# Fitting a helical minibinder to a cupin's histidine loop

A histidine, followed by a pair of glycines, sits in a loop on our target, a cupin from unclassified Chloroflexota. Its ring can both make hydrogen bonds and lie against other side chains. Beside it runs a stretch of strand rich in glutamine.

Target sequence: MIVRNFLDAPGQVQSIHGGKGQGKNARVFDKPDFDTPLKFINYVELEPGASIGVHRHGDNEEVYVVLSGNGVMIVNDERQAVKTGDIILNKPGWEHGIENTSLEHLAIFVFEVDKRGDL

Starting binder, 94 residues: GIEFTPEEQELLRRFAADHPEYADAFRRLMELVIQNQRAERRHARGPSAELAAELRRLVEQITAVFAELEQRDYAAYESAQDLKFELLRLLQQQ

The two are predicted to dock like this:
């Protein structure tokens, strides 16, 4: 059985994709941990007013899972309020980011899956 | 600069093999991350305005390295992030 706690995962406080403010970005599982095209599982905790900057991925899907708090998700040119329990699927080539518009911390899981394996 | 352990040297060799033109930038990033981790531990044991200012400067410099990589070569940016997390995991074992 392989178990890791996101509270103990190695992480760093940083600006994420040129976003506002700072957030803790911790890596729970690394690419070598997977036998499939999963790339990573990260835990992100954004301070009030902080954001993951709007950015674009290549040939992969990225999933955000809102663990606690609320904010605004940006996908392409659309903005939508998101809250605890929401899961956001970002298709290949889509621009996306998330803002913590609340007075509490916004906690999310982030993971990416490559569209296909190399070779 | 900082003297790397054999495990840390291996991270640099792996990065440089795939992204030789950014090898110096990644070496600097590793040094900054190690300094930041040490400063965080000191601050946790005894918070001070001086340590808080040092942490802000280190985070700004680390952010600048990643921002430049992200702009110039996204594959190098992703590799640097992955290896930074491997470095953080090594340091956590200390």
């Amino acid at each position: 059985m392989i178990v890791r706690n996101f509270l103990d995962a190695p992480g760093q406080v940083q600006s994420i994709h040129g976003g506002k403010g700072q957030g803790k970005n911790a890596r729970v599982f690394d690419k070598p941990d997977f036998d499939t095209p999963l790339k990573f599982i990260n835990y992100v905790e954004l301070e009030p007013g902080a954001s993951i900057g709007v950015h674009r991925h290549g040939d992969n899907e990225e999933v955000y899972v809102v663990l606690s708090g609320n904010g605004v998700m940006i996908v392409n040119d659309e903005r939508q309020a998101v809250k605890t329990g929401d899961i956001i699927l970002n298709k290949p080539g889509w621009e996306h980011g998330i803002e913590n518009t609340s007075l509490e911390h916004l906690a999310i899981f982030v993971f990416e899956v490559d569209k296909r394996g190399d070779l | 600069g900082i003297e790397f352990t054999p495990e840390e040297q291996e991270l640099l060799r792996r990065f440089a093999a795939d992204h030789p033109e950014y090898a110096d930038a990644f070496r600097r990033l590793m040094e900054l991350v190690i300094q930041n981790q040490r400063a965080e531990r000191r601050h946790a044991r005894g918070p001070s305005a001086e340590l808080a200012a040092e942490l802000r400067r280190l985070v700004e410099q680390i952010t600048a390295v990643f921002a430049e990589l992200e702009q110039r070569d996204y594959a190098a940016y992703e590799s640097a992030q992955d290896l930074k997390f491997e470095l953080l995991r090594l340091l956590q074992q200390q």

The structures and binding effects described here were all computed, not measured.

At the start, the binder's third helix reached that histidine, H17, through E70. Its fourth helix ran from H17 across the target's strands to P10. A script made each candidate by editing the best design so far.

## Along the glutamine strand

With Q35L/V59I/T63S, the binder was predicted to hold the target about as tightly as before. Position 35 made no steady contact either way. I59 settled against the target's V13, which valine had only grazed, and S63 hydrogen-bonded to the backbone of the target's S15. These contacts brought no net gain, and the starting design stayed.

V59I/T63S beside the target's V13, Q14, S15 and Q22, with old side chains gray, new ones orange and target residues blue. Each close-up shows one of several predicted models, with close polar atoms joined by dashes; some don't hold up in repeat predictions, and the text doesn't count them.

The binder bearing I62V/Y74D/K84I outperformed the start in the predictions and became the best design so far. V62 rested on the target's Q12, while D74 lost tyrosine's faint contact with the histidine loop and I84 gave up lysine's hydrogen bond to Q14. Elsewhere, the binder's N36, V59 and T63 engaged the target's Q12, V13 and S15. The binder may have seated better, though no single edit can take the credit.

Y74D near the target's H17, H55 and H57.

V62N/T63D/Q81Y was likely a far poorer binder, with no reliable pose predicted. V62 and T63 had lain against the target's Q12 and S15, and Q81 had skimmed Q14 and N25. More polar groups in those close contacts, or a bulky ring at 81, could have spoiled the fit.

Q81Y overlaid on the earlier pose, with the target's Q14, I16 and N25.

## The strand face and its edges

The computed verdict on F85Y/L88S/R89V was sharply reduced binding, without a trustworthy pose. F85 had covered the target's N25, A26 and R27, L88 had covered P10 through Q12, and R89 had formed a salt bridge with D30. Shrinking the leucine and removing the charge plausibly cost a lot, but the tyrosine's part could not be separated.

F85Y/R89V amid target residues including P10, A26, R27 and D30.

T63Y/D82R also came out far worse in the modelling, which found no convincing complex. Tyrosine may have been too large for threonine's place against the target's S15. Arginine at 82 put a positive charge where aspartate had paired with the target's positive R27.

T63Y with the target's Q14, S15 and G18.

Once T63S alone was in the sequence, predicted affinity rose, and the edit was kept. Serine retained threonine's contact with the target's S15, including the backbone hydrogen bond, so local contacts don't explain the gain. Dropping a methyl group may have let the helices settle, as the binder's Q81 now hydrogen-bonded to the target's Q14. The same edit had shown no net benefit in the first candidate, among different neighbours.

Problem details >>
Please restate the records word for word. Go from the first line to the line with "The two are" and include both.

Written answer >>
# Fitting a helical minibinder to a cupin's histidine loop

A histidine, followed by a pair of glycines, sits in a loop on our target, a cupin from unclassified Chloroflexota. Its ring can both make hydrogen bonds and lie against other side chains. Beside it runs a stretch of strand rich in glutamine.

Target sequence: MIVRNFLDAPGQVQSIHGGKGQGKNARVFDKPDFDTPLKFINYVELEPGASIGVHRHGDNEEVYVVLSGNGVMIVNDERQAVKTGDIILNKPGWEHGIENTSLEHLAIFVFEVDKRGDL

Starting binder, 94 residues: GIEFTPEEQELLRRFAADHPEYADAFRRLMELVIQNQRAERRHARGPSAELAAELRRLVEQITAVFAELEQRDYAAYESAQDLKFELLRLLQQQ

The two are predicted to dock like this:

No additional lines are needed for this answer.